━━━ DATA FOR THE TASK ━━━

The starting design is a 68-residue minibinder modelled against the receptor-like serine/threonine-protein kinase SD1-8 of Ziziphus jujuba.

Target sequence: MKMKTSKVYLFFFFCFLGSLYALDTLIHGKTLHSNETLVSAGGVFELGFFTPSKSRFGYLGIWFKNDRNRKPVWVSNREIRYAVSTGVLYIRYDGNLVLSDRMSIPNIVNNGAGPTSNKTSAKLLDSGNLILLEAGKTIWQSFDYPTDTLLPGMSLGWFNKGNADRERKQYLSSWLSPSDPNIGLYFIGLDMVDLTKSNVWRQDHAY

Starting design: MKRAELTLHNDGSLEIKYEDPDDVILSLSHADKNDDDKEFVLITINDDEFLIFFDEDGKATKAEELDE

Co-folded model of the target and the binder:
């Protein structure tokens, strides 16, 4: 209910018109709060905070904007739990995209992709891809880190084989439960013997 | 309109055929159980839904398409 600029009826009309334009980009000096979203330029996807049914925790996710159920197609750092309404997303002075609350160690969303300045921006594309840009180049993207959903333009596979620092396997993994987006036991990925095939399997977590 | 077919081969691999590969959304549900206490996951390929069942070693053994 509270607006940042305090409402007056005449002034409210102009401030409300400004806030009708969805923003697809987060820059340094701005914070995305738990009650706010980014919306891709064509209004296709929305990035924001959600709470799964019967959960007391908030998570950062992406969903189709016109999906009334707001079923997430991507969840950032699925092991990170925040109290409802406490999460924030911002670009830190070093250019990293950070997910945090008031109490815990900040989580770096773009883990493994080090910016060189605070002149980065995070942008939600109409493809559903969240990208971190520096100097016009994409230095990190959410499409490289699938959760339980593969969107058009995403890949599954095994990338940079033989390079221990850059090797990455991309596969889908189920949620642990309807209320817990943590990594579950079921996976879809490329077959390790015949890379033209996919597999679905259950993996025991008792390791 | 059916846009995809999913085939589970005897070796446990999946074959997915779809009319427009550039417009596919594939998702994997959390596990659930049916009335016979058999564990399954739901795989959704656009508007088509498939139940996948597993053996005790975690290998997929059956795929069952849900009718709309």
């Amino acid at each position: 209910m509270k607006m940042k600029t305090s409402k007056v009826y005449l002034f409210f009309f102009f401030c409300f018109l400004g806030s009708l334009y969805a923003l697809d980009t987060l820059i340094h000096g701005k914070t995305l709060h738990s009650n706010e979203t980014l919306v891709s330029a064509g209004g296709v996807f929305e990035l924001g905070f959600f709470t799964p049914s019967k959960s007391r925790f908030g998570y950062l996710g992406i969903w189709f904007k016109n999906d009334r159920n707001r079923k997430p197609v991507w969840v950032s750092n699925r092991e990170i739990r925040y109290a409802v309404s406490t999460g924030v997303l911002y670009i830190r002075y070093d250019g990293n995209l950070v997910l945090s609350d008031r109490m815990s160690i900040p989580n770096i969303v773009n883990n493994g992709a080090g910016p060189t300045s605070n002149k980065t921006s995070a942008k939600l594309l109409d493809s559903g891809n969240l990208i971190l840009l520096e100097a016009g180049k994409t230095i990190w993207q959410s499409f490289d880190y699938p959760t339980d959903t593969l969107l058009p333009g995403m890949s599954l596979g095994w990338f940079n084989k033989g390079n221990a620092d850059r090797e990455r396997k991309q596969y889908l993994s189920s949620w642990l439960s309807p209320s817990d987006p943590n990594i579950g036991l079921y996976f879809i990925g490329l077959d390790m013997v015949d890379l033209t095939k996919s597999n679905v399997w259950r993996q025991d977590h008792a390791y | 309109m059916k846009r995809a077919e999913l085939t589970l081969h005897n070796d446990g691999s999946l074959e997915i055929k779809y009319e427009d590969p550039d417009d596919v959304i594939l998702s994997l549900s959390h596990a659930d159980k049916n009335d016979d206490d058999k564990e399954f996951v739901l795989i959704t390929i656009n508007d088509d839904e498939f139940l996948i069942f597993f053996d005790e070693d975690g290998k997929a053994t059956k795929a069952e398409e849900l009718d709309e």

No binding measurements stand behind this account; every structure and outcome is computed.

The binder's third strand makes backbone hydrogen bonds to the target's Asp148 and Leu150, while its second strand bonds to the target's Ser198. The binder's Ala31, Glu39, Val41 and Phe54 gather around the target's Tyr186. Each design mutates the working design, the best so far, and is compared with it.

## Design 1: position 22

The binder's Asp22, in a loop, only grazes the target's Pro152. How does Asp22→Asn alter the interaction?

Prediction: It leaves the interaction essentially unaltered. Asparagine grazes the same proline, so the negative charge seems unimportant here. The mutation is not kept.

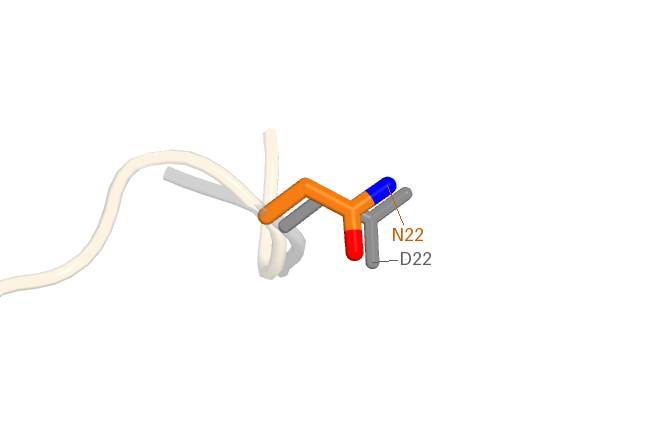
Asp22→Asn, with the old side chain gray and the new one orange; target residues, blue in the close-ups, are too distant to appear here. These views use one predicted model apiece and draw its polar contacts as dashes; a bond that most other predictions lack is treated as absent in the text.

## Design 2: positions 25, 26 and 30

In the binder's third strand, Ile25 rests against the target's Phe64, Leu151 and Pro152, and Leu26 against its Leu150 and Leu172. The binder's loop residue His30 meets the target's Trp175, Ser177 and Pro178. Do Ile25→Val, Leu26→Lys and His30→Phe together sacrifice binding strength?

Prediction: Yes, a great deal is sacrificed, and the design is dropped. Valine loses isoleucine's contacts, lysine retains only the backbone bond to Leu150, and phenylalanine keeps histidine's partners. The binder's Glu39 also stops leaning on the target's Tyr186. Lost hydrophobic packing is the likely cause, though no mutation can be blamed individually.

━━━

* ACTION ITEM: For each line of the material that contains the word "grazes", make a copy.

* OUTPUT FOR THIS EXERCISE:
The binder's Asp22, in a loop, only grazes the target's Pro152. How does Asp22→Asn alter the interaction?
Prediction: It leaves the interaction essentially unaltered. Asparagine grazes the same proline, so the negative charge seems unimportant here. The mutation is not kept.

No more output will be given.